=== Section Start ===

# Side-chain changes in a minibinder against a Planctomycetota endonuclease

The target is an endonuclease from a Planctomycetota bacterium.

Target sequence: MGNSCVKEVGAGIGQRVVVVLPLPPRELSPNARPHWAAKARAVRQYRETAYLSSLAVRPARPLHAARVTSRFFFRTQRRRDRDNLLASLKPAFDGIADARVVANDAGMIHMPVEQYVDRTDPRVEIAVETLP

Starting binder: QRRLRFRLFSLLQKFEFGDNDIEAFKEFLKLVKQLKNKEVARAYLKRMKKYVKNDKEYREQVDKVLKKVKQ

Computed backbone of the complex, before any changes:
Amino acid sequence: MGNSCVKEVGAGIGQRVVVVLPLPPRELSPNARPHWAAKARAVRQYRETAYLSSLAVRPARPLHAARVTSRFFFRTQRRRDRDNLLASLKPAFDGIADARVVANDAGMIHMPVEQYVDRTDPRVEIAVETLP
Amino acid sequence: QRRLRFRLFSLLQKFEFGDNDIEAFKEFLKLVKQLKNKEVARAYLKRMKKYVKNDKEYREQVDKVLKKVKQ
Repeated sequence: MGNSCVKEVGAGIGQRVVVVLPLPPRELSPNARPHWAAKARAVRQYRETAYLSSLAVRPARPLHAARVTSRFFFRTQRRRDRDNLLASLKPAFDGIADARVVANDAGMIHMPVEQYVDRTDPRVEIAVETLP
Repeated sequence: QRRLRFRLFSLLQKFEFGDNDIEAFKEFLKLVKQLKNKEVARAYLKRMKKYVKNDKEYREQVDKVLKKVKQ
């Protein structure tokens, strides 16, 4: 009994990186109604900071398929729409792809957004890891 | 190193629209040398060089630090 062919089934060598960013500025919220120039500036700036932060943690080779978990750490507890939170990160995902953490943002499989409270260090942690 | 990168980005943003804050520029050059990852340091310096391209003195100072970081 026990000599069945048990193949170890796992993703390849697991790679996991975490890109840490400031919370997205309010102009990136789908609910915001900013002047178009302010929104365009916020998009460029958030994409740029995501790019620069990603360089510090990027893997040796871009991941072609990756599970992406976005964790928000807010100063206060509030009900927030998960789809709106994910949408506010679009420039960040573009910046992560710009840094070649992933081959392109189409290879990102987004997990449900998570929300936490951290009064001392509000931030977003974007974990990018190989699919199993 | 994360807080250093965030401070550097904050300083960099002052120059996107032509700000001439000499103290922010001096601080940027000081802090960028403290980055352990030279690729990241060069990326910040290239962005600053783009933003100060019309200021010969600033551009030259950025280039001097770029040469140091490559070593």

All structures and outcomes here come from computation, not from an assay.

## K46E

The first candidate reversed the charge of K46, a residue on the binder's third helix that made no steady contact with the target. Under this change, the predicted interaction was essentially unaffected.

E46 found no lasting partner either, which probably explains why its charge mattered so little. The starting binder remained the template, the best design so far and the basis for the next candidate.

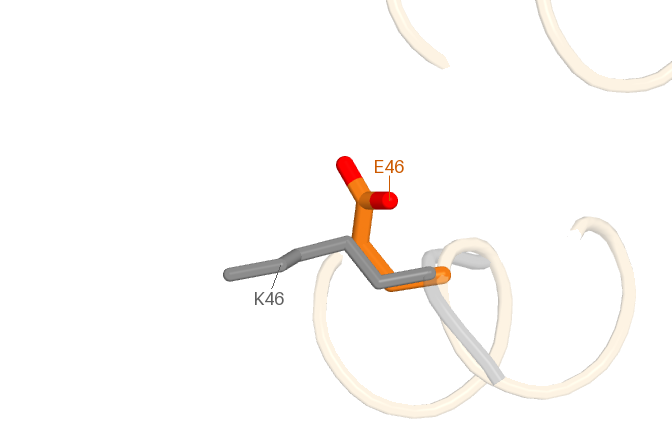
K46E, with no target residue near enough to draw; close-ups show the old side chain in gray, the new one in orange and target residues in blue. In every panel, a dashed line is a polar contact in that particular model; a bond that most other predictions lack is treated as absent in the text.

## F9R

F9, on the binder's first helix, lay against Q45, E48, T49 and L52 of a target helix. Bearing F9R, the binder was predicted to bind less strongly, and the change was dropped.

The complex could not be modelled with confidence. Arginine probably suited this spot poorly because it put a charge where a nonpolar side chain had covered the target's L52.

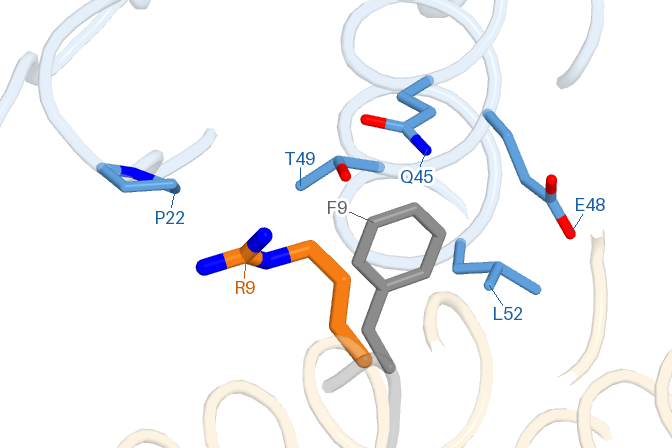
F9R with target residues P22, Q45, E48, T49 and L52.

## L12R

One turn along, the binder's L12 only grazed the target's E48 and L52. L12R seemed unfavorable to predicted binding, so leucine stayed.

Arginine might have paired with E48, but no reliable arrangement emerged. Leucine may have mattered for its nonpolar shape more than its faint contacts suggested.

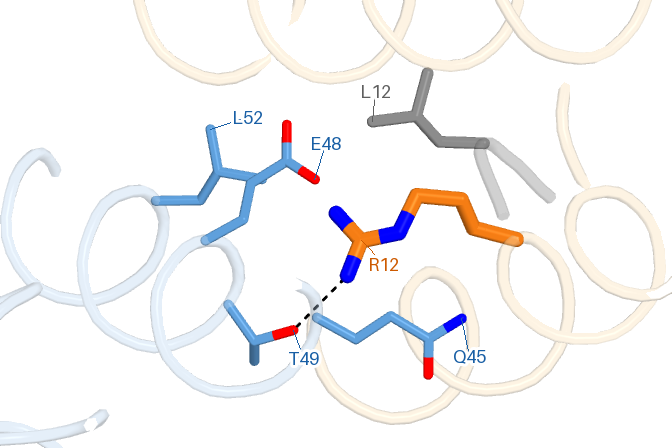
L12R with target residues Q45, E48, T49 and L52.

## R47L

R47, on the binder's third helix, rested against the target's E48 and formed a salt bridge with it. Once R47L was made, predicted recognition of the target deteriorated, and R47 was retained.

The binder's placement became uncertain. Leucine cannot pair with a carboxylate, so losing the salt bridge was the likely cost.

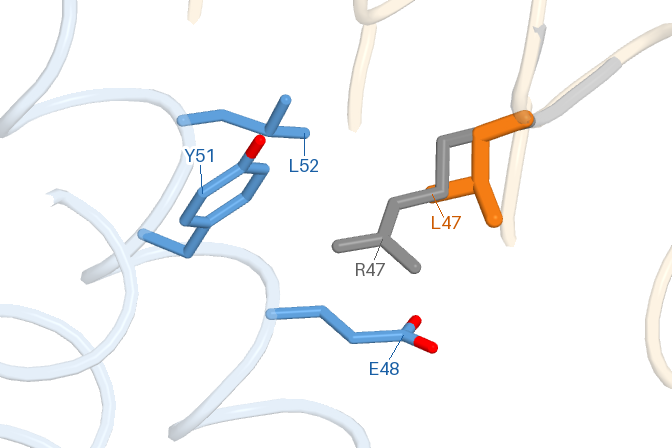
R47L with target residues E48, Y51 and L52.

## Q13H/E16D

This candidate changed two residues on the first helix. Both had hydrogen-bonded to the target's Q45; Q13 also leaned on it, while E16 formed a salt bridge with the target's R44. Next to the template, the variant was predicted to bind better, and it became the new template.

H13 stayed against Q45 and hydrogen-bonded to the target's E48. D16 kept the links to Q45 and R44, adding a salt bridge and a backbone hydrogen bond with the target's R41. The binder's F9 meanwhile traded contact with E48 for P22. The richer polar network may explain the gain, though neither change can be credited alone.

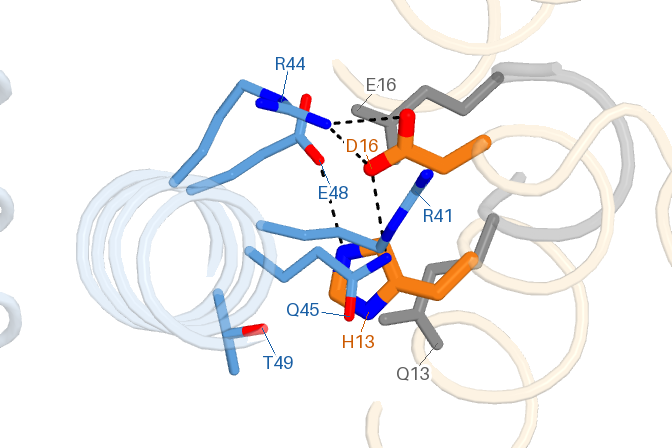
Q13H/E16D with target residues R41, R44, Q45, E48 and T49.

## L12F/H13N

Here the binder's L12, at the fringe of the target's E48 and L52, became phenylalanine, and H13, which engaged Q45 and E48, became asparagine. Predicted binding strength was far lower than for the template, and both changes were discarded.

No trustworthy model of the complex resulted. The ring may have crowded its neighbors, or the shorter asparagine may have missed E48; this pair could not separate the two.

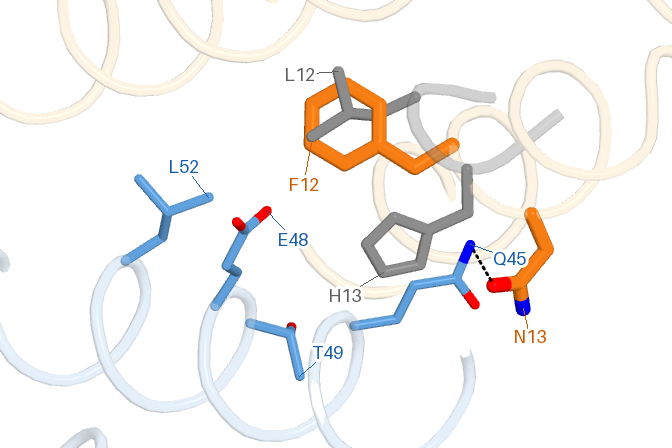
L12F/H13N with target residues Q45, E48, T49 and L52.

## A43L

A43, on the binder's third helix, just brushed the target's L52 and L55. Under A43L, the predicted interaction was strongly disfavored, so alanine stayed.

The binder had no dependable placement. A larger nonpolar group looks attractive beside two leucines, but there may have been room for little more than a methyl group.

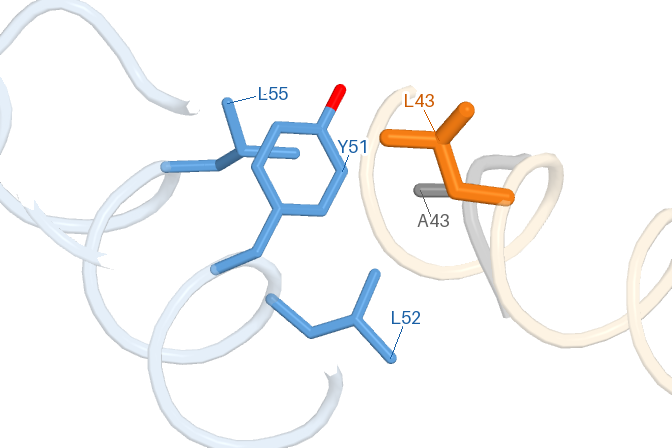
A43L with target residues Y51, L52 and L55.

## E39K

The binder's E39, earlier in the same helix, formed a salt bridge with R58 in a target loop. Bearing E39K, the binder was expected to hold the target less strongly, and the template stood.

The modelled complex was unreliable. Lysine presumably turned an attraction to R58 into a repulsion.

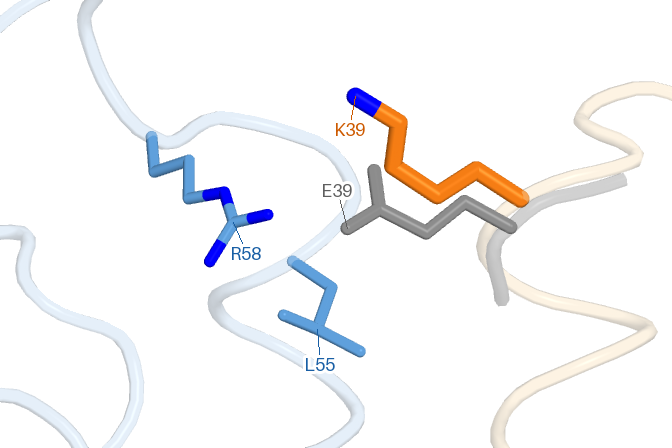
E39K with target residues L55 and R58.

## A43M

=== Section End ===

Looking at the data above, show all lines where the word "interaction" occurs.

The first candidate reversed the charge of K46, a residue on the binder's third helix that made no steady contact with the target. Under this change, the predicted interaction was essentially unaffected.
A43, on the binder's third helix, just brushed the target's L52 and L55. Under A43L, the predicted interaction was strongly disfavored, so alanine stayed.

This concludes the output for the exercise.